The more stakeholder engagement, support and funding the IG program gets, the better and faster it can be done. Maintaining and advancing the IG program will require keeping a high level of organizational awareness and engagement.
What are the skills of information governance?
Ability to identify, understand and clearly explain principles of data protection and in- formation governance legislation.4. Excellent communication skills including written and verbal skills – able to communicate clearly and effectively with others and influence positive changes.5.
What is information governance simplified?
How information governance influences data privacy and security – Information governance is a set of policies, procedures, and practices that organizations use to manage the collection, storage, and use of information. It is designed to ensure that information is managed responsibly, securely, and in compliance with applicable laws and regulations.
By being mindful of data privacy and security, information governance can help organizations protect the data they possess from unauthorized access, ensure its accuracy and integrity, and reduce the risk of data breaches and other malicious activities. Information governance also helps organizations comply with their obligations under the relevant data privacy and security regulations, such as the General Data Protection Regulation (GDPR) and the California Consumer Privacy Act (CCPA).
Effective information governance can help organizations maintain the trust of their customers and other stakeholders by demonstrating their commitment to protecting the data they possess and ensuring it is handled in a secure and responsible manner.
How many key areas of information governance are there?

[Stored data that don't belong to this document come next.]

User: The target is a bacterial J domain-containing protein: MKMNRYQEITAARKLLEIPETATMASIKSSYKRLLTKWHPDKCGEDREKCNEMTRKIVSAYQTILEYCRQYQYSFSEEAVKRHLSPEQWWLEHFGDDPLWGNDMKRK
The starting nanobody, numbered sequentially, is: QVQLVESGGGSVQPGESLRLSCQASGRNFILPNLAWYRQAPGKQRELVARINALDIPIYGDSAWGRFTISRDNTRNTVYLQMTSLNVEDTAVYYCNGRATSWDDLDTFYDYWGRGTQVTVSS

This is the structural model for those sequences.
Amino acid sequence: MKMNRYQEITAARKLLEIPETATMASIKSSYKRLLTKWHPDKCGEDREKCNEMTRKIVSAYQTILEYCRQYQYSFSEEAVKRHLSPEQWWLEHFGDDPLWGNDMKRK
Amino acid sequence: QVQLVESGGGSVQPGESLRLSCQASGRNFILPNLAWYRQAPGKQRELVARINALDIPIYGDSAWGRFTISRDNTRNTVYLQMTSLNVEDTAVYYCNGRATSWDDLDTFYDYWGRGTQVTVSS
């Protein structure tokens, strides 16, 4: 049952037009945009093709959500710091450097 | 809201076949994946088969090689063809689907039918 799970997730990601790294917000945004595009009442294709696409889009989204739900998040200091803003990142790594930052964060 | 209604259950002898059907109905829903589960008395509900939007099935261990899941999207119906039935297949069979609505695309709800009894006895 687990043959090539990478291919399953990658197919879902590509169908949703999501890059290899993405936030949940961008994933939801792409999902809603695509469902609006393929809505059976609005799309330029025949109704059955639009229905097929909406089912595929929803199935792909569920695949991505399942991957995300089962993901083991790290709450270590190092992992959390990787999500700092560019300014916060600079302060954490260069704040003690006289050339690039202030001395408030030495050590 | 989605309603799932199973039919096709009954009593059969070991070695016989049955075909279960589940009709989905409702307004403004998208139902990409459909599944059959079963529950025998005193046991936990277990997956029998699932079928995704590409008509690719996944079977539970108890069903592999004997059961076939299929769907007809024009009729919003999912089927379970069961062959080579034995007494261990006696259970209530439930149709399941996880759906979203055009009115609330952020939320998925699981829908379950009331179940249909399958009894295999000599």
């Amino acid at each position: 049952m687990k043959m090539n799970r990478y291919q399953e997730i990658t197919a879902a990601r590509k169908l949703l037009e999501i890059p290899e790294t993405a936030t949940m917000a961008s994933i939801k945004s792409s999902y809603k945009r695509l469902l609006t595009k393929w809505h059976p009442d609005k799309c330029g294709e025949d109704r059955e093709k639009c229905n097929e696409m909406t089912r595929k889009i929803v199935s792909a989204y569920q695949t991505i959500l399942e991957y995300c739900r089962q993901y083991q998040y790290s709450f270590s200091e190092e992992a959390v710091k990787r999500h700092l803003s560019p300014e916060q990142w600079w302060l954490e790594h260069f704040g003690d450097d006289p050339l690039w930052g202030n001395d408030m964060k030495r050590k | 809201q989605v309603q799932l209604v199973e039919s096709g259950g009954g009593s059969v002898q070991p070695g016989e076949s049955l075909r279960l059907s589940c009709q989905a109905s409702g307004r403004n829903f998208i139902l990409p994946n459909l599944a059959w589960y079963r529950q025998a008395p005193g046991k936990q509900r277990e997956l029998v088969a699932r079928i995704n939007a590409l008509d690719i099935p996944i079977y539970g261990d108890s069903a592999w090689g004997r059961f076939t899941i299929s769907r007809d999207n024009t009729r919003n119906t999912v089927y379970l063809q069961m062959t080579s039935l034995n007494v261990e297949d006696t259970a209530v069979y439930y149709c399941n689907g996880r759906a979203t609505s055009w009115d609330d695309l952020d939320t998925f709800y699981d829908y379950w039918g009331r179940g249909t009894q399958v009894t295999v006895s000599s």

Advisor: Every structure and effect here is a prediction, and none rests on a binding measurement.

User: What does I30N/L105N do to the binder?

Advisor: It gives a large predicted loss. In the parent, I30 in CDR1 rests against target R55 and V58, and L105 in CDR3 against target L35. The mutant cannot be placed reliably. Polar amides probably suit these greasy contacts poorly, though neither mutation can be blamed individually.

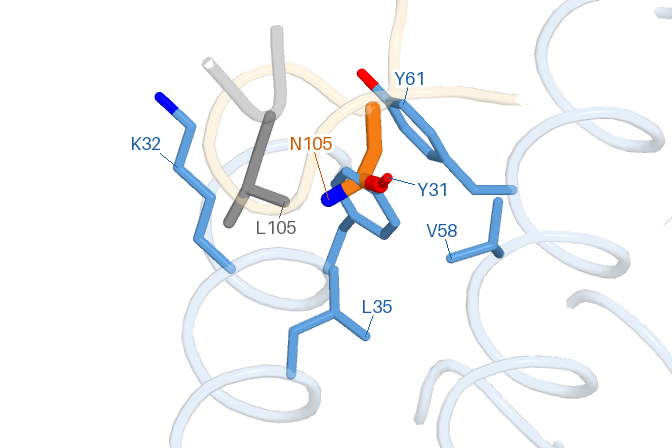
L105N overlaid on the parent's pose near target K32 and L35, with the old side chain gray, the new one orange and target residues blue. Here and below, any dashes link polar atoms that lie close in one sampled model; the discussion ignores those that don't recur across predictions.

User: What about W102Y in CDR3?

This self-assessment tool covers the five key aspects of information governance as it relates to personal health information including: information governance management privacy and confidentiality data quality information security secondary use of information.
What are the five domains of IT governance?

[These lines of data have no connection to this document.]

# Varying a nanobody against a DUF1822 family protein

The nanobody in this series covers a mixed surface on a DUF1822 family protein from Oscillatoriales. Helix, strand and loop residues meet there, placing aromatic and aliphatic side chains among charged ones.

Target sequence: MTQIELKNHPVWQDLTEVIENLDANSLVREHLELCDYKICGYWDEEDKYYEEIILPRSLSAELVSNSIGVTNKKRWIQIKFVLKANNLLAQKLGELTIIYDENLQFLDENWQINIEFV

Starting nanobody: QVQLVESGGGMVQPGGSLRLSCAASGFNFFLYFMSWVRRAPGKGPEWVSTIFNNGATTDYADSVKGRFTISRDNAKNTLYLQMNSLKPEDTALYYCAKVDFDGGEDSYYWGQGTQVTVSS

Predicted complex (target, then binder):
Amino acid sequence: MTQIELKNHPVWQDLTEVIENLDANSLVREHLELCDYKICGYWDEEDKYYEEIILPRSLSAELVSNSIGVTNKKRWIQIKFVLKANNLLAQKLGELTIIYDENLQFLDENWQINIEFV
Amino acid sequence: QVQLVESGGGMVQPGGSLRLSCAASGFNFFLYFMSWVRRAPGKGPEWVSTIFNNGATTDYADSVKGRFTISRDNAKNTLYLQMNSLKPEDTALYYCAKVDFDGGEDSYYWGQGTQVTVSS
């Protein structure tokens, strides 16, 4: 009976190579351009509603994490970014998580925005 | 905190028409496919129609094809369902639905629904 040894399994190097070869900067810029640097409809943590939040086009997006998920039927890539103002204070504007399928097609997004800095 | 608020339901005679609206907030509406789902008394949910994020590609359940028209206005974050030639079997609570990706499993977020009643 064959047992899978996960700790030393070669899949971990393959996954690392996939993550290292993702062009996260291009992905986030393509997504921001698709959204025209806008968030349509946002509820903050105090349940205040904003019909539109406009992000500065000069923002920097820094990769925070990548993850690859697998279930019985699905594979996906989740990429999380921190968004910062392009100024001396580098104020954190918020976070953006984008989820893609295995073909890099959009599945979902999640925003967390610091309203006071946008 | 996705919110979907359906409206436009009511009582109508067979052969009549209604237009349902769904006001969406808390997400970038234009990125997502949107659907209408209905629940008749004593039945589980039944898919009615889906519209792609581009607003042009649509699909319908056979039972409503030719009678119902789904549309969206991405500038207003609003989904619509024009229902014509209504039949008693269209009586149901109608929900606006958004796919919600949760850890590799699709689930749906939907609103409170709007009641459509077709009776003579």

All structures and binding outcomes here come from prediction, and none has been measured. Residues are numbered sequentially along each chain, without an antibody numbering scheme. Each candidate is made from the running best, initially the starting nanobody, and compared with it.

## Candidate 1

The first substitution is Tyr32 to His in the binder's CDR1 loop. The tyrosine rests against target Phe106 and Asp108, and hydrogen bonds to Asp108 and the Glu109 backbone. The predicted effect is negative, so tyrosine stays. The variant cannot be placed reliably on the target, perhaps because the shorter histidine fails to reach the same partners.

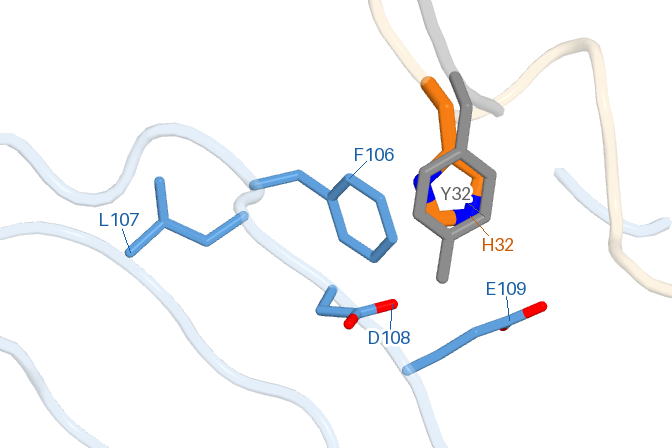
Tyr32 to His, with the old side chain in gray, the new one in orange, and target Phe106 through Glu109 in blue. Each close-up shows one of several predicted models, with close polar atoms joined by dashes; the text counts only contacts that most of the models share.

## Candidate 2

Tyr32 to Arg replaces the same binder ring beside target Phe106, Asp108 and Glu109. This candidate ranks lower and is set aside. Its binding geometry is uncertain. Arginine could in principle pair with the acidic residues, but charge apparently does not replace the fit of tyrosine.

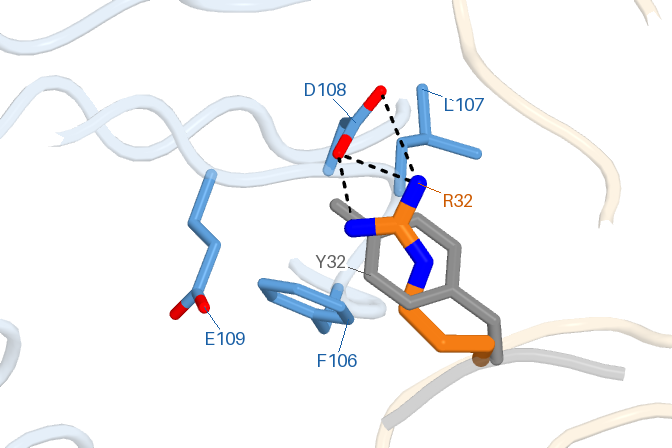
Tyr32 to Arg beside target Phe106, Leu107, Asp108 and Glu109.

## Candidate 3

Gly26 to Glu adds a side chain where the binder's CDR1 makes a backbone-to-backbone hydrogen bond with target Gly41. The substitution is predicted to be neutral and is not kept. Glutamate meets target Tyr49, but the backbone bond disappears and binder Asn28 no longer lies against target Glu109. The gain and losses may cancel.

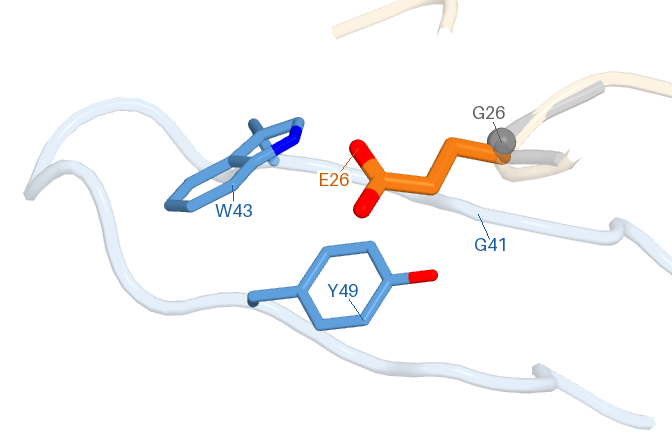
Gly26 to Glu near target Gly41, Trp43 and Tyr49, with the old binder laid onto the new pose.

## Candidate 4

The five domains of IT governance Value delivery. Strategic alignment. Performance management. Resource management.
What is good governance with example?
About good governance Governance refers to all processes of governing, the institutions, processes and practices through which issues of common concern are decided upon and regulated. Good governance adds a normative or evaluative attribute to the process of governing.

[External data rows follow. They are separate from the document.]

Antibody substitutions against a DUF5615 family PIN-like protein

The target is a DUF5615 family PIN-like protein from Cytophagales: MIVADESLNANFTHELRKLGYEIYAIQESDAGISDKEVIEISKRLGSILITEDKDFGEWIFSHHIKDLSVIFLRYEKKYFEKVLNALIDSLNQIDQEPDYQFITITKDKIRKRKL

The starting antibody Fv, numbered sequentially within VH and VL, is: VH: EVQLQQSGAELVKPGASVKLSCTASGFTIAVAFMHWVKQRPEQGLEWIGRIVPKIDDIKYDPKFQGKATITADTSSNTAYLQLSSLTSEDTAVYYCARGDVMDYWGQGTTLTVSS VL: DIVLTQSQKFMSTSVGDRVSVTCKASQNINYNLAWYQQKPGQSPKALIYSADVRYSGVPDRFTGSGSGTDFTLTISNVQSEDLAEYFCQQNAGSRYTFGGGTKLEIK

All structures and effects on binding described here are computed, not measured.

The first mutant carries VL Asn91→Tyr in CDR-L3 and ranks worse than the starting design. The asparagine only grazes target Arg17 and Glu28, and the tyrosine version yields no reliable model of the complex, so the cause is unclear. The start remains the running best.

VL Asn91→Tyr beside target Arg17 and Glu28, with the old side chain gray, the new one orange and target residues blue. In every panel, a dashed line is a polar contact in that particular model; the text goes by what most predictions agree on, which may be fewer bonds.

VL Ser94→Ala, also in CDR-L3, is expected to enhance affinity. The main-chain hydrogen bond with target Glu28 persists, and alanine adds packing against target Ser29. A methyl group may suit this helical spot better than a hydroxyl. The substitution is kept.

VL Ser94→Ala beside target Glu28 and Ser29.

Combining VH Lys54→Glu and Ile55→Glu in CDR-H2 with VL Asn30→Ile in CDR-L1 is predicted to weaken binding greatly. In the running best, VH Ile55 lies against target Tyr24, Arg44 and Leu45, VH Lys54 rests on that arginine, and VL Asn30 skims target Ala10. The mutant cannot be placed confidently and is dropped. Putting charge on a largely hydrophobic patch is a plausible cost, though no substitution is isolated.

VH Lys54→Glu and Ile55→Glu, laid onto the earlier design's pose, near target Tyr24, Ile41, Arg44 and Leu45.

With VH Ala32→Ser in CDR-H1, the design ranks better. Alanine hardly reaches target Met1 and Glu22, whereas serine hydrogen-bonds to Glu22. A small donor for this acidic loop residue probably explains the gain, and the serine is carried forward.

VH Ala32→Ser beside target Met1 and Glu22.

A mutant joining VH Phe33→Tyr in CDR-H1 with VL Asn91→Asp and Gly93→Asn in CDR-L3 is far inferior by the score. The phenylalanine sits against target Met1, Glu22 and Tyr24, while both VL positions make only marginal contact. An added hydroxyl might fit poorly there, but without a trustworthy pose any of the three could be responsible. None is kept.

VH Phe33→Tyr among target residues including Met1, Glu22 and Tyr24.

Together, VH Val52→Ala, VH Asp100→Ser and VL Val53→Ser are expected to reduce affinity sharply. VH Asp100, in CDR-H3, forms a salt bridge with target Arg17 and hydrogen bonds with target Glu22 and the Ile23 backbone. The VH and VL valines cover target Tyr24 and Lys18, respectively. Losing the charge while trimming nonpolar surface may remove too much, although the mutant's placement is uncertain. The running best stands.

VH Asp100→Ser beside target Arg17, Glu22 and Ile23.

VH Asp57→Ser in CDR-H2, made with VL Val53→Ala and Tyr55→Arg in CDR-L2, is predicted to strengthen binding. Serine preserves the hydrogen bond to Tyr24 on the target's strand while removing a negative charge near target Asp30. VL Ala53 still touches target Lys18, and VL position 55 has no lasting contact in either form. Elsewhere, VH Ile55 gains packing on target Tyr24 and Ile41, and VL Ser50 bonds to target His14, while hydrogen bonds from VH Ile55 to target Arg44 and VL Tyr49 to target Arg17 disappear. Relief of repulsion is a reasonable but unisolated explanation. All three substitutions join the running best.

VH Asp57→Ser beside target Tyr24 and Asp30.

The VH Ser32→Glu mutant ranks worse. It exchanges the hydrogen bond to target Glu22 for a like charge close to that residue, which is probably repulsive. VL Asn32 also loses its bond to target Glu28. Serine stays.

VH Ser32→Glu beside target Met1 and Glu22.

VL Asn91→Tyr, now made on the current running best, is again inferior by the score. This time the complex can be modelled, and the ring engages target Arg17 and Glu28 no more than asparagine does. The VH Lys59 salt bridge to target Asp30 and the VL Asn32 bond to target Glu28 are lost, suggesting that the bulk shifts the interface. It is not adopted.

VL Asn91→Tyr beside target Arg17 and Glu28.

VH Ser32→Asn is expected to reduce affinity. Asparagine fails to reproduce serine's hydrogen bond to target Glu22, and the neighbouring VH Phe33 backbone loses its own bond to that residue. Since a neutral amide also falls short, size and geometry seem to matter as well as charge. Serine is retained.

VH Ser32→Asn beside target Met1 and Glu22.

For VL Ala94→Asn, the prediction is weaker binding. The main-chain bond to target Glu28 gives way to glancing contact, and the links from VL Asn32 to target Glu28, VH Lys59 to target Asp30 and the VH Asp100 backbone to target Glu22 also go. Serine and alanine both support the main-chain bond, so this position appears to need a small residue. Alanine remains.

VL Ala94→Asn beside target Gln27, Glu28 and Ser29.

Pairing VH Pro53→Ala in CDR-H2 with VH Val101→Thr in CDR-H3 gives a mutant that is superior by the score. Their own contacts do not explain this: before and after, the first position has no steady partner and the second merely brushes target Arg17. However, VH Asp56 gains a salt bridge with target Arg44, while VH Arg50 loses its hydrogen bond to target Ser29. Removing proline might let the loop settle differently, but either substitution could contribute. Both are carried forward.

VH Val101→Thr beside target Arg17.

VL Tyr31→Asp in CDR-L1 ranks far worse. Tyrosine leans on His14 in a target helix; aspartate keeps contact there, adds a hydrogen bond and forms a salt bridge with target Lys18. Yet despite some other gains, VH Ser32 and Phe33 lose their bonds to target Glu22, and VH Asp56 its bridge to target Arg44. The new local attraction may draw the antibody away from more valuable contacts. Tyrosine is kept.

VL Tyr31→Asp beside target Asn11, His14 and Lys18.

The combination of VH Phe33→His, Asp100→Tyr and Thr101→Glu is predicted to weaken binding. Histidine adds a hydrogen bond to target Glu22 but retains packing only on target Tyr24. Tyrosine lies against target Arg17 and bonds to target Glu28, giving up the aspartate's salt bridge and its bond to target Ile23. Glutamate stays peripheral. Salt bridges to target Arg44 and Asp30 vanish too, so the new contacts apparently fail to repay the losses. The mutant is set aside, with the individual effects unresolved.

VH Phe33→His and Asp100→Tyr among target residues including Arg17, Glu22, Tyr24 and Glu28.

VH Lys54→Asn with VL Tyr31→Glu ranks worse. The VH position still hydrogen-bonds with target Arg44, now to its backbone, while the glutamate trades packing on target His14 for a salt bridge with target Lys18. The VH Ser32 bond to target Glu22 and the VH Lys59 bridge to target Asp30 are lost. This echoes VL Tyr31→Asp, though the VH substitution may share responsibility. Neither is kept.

From a human rights perspective it refers primarily to the process whereby public institutions conduct public affairs, manage public resources and guarantee the realisation of human rights. While there is no internationally agreed definition of ‘good governance’, it may span the following topics: full respect of human rights, the rule of law, effective participation, multi-actor partnerships, political pluralism, transparent and accountable processes and institutions, an efficient and effective public sector, legitimacy, access to knowledge, information and education, political empowerment of people, equity, sustainability, and attitudes and values that foster responsibility, solidarity and tolerance.
In summary, good governance relates to the political and institutional processes and outcomes that are necessary to achieve the goals of development. The true test of ‘good’ governance is the degree to which it delivers on the promise of human rights: civil, cultural, economic, political and social rights.